## EXERCISE DESCRIPTION
Shown below is a listing with pictures; reproduce exactly, and only, the lines between the ones containing "How does Asn13Trp" and "Asn13Trp is shown beside target Arg104.", inclusive, leaving the pictures out.

#####

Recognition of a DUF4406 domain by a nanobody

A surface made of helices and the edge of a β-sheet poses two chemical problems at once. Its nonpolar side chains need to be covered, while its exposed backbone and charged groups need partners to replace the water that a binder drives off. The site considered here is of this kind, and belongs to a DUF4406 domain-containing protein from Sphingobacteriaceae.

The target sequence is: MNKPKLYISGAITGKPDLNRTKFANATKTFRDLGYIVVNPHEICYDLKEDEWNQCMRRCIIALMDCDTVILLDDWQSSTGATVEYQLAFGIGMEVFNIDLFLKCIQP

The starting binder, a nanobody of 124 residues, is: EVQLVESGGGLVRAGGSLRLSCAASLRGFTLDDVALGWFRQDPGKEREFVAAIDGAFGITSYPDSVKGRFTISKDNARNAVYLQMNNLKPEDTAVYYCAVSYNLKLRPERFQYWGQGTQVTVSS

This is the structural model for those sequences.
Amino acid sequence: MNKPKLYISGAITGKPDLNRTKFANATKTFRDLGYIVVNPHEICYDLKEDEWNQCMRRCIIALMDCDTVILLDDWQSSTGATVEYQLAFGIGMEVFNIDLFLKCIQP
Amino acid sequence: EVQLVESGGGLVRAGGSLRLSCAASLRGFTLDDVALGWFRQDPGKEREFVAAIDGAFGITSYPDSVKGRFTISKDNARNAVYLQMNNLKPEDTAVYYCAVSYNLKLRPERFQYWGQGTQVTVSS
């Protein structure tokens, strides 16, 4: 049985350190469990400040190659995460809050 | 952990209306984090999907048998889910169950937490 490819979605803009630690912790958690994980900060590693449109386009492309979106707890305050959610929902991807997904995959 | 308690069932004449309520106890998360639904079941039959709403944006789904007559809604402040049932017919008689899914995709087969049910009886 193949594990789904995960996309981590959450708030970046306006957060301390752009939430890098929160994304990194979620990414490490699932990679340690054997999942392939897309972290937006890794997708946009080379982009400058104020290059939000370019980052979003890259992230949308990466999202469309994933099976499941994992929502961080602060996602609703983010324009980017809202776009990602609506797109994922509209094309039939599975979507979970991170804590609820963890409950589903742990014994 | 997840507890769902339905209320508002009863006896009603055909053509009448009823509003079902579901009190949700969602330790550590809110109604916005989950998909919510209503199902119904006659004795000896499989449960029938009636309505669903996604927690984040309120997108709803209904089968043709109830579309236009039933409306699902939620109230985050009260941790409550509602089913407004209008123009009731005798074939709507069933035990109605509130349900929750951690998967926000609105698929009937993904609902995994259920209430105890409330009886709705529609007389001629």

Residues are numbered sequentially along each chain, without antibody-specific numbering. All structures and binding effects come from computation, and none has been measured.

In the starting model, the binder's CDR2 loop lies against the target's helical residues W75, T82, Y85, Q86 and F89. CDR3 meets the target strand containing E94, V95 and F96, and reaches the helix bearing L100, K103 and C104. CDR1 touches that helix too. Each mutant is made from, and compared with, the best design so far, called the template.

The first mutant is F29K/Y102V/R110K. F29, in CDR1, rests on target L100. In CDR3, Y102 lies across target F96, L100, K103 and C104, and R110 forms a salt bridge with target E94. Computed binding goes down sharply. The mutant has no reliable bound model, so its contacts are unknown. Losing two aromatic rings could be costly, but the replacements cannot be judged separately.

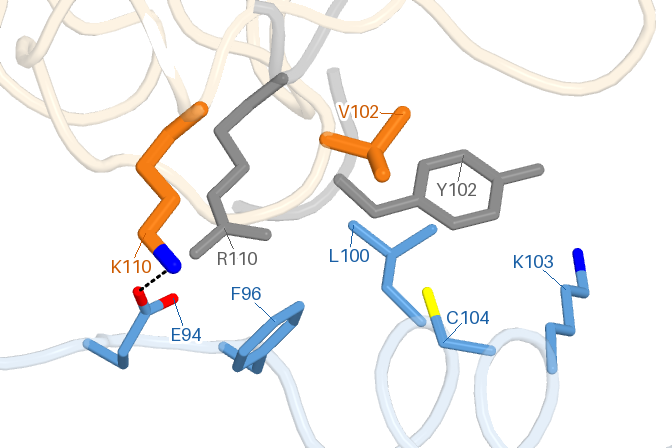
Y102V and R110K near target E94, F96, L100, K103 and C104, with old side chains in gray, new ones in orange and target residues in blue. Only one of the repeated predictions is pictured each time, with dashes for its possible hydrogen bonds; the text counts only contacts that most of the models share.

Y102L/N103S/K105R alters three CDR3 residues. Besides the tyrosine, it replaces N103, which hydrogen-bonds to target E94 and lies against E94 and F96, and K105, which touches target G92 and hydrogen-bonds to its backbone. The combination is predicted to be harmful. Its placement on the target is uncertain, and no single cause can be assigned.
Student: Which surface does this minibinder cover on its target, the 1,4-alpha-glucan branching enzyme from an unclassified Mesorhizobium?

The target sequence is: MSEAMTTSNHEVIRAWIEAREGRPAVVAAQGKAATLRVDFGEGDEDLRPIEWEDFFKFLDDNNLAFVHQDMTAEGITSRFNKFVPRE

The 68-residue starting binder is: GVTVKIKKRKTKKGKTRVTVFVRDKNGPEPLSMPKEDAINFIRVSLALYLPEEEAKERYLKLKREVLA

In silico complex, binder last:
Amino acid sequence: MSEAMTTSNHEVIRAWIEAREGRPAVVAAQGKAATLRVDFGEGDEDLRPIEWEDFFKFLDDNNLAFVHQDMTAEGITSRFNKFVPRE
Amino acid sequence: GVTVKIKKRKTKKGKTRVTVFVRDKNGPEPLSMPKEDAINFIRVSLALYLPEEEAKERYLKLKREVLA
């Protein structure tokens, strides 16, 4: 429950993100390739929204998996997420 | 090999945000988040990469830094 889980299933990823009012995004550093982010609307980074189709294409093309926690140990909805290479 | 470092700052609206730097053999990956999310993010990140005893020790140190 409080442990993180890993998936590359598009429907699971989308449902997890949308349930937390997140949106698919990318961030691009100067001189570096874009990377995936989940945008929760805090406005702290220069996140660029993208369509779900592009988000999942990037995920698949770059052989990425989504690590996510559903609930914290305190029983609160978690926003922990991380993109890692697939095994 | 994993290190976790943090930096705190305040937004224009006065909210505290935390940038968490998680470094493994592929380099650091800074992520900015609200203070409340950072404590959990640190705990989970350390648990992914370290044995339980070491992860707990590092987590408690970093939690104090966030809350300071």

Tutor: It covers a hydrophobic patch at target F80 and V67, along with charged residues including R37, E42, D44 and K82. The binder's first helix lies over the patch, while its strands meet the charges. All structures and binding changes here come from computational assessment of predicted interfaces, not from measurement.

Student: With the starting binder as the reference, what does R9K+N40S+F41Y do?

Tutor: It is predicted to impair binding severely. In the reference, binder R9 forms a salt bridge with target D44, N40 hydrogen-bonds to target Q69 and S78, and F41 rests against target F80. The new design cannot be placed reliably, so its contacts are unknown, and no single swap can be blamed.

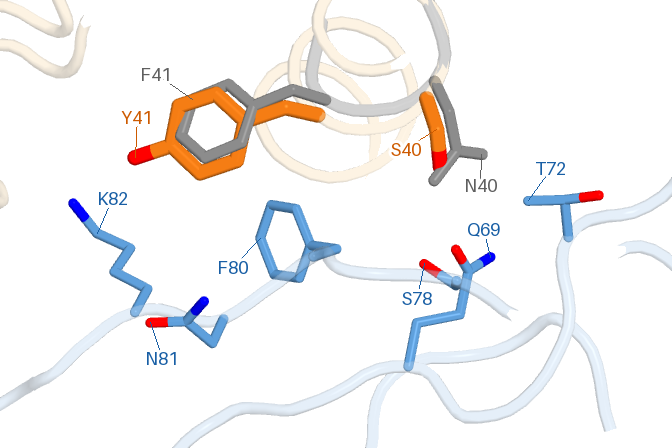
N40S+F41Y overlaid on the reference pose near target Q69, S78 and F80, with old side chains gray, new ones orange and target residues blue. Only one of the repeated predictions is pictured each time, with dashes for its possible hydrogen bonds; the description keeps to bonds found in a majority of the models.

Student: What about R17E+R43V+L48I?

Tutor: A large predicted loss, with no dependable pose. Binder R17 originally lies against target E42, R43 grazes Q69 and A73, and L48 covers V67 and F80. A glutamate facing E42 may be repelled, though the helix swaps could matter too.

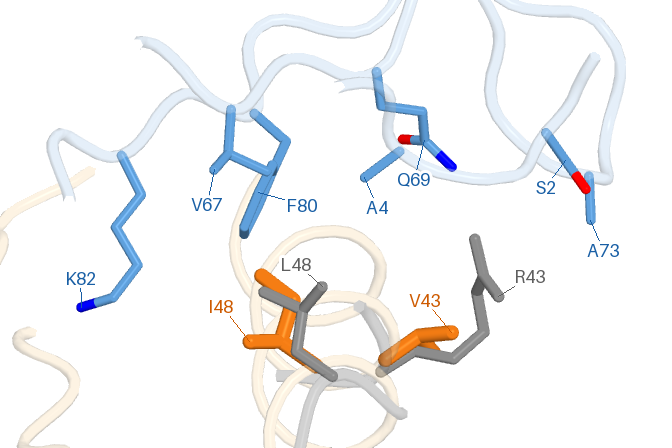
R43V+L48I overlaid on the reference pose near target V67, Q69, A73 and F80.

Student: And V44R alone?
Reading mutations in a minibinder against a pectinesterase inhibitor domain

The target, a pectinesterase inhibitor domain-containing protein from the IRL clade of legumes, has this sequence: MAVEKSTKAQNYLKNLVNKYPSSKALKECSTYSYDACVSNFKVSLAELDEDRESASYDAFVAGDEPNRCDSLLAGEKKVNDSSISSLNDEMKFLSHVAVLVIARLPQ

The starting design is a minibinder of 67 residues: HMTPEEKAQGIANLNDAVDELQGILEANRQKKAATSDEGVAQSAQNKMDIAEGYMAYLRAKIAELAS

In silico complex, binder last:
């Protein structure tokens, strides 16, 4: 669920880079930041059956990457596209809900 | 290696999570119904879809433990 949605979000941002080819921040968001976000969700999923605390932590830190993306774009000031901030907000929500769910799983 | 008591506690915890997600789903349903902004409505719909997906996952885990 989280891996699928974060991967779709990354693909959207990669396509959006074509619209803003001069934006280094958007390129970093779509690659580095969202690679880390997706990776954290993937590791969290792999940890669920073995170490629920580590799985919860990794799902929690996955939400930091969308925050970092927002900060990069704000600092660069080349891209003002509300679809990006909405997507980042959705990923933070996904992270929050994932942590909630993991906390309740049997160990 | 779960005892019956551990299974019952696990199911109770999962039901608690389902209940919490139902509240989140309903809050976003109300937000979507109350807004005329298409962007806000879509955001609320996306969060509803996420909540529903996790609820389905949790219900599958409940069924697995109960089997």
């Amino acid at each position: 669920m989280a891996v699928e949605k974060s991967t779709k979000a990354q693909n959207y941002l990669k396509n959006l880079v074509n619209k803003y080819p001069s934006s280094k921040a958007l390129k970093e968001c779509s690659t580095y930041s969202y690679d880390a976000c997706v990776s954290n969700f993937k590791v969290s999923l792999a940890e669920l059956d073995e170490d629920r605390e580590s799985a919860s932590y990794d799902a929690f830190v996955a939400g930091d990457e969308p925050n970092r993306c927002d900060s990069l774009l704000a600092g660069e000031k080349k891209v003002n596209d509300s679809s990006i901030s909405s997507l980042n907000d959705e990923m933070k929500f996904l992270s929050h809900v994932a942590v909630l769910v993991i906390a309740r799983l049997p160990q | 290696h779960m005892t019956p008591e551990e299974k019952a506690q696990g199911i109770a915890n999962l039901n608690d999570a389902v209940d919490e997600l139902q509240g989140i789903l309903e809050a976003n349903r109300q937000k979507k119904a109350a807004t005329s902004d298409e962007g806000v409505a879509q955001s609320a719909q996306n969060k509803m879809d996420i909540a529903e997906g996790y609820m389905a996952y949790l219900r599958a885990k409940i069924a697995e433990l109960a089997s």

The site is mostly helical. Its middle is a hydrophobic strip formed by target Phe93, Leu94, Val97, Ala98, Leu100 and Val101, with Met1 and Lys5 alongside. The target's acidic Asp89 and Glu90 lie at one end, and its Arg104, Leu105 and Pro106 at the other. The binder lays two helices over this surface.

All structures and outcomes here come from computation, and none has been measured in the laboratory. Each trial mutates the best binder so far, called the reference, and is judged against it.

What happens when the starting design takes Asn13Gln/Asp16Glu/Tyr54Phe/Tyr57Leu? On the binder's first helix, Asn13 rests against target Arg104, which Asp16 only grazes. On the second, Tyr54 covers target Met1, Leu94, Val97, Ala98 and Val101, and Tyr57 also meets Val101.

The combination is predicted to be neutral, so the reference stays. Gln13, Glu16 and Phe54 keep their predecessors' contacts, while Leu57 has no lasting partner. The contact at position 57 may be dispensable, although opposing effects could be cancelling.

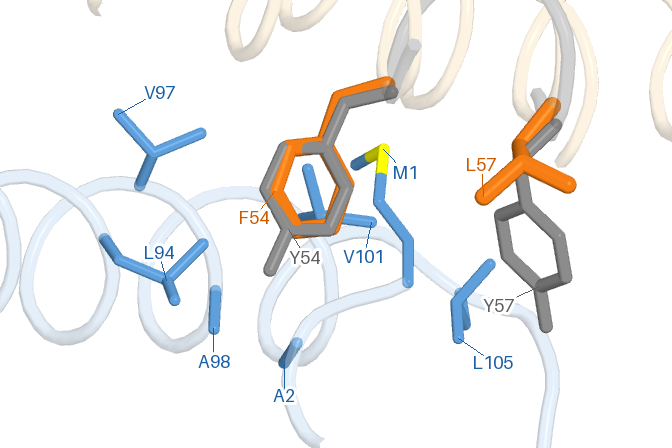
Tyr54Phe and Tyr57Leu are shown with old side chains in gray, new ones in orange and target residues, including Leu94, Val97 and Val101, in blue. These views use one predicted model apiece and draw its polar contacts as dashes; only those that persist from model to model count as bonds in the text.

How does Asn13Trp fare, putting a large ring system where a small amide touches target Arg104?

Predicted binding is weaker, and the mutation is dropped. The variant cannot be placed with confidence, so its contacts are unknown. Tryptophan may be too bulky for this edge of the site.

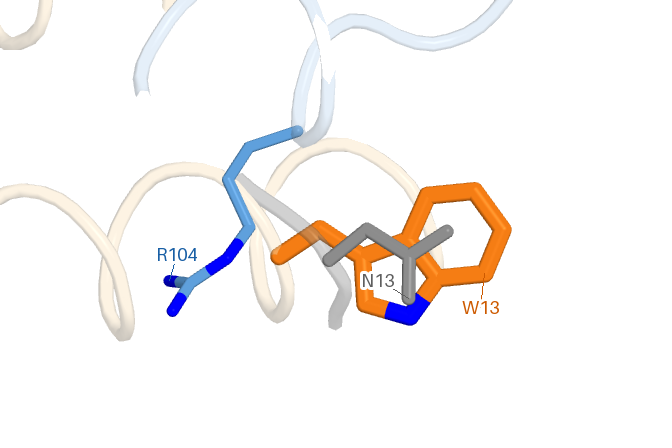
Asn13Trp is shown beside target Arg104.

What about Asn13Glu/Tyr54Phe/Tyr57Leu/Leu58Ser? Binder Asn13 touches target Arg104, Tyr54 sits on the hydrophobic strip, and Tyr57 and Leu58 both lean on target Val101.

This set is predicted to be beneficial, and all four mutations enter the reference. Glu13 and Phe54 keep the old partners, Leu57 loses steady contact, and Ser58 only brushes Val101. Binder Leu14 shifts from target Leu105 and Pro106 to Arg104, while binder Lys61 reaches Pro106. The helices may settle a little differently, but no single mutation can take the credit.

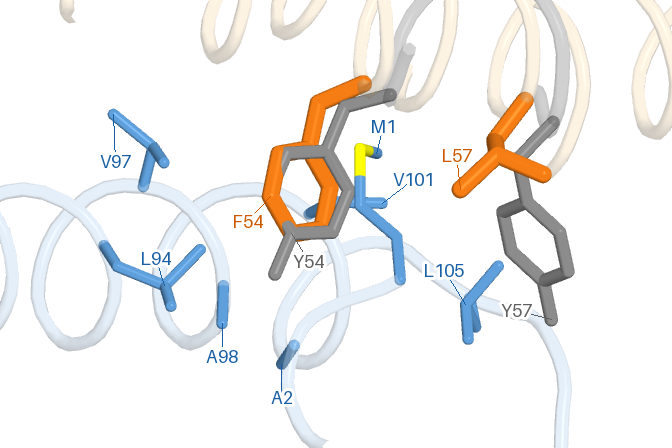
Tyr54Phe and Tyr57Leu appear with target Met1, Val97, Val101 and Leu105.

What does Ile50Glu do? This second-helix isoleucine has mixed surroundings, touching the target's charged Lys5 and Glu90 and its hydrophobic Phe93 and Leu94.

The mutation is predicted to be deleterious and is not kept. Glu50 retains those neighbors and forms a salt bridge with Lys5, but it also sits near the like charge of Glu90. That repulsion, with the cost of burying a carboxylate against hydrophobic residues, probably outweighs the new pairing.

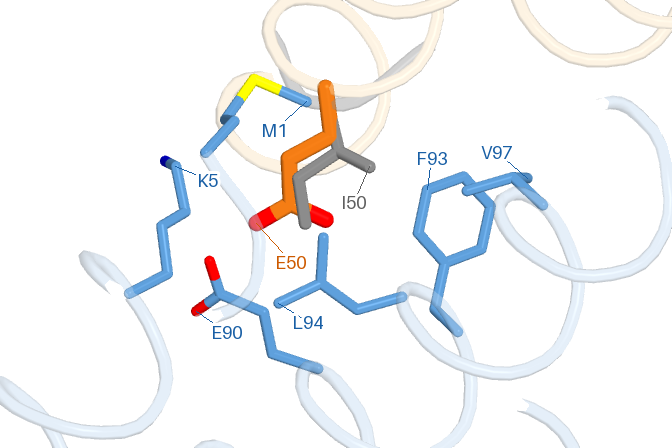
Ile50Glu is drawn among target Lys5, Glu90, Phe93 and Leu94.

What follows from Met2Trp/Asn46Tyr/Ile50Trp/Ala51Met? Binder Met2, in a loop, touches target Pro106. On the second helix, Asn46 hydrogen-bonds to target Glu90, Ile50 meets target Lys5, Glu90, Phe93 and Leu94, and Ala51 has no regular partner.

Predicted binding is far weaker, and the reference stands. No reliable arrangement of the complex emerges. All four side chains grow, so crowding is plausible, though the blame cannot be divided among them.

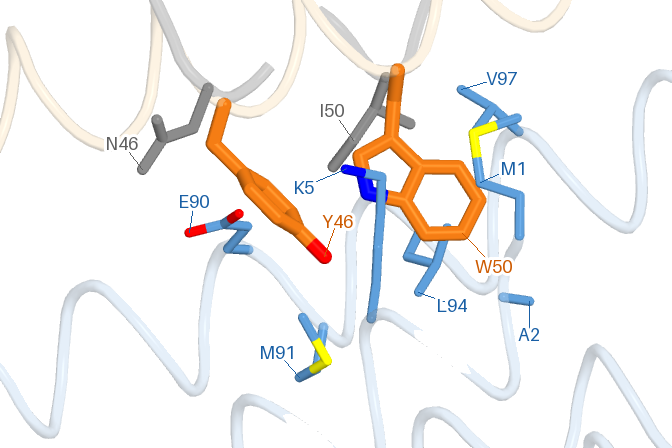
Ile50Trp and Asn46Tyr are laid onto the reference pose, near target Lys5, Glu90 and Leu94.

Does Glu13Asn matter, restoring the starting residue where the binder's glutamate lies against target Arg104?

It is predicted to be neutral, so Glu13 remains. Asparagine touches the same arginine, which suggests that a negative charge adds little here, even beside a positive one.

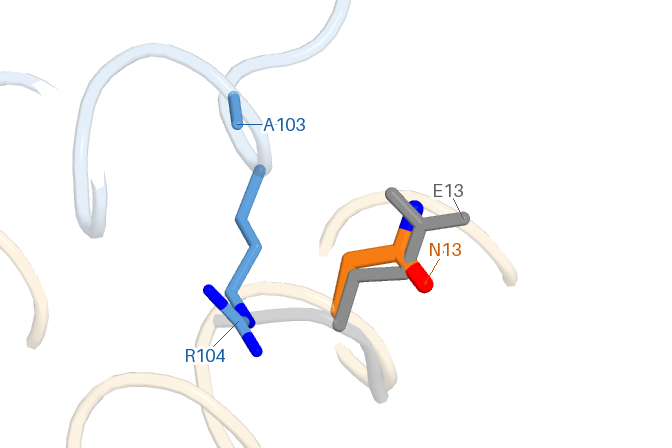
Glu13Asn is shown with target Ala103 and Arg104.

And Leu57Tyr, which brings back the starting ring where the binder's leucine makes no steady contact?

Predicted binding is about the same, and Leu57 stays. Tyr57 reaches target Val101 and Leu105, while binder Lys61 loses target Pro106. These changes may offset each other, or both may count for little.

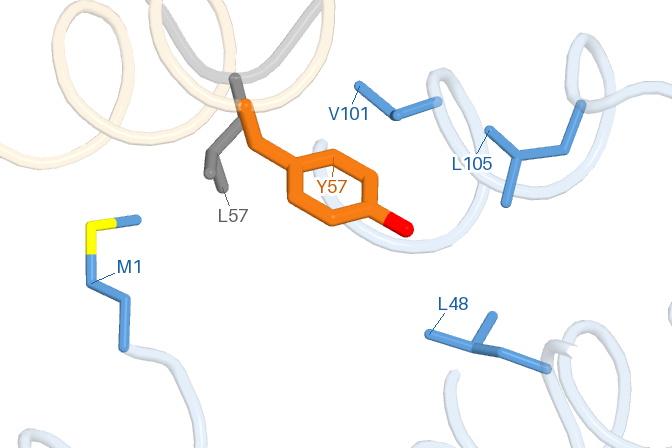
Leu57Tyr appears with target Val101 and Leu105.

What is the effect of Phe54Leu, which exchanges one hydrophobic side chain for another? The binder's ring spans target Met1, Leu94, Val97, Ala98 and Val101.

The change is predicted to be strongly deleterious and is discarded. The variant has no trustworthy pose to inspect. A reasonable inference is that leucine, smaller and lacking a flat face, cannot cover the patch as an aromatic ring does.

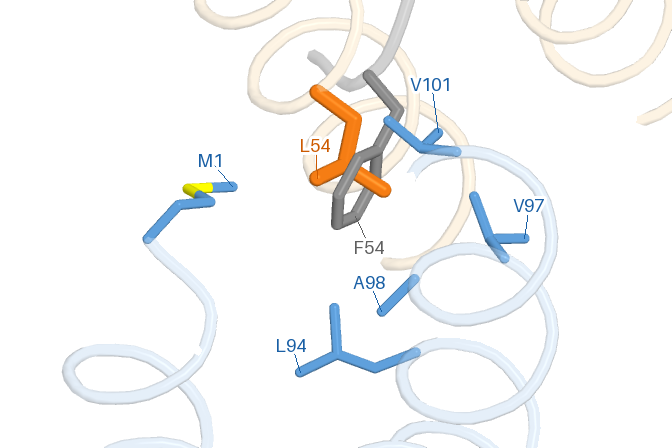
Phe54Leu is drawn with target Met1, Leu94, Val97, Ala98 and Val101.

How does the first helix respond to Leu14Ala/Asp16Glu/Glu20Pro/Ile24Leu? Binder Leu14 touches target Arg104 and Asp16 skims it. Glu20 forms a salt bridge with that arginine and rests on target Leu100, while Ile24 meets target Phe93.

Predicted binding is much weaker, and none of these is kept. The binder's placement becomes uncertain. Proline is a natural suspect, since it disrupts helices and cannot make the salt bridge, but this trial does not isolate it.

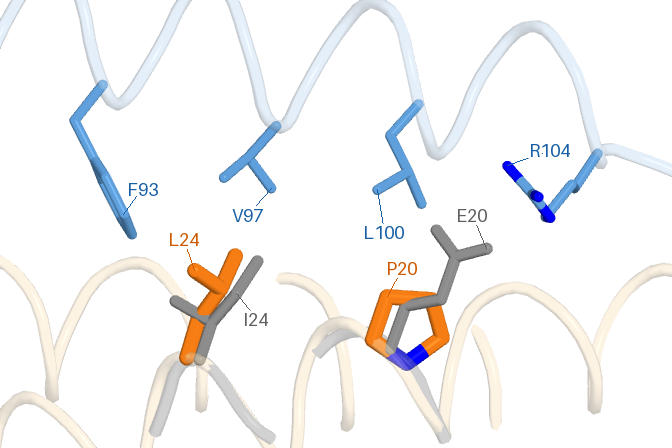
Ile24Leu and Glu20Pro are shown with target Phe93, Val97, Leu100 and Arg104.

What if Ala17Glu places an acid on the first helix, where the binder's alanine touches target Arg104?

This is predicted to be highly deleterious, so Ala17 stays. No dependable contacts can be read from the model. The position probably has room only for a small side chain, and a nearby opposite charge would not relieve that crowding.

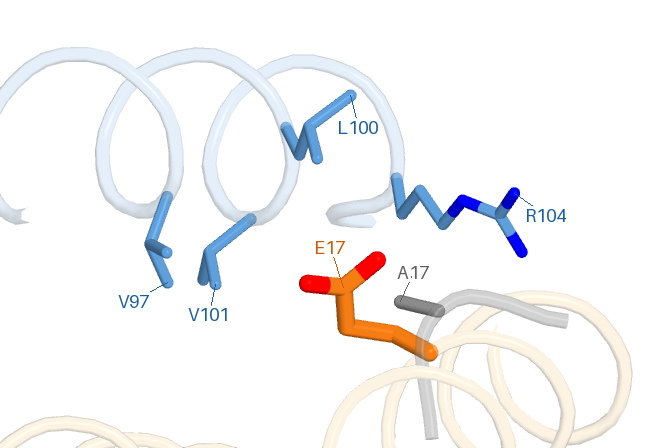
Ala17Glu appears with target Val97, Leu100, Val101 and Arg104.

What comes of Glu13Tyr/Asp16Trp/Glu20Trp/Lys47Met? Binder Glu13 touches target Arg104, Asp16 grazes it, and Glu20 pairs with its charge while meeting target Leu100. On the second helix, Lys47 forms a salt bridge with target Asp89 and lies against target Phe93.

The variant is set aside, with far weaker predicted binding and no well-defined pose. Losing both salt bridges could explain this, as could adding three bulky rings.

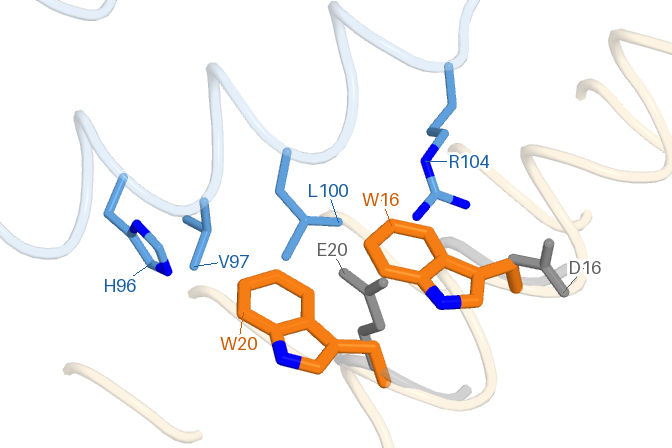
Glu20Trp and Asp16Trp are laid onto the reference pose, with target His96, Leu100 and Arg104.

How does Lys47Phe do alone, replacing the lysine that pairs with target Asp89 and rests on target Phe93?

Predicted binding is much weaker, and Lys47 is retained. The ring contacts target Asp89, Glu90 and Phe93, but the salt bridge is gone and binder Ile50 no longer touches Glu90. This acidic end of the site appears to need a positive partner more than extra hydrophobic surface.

#####

## RESPONSE TO THE TASK
How does Asn13Trp fare, putting a large ring system where a small amide touches target Arg104?

Predicted binding is weaker, and the mutation is dropped. The variant cannot be placed with confidence, so its contacts are unknown. Tryptophan may be too bulky for this edge of the site.

Asn13Trp is shown beside target Arg104.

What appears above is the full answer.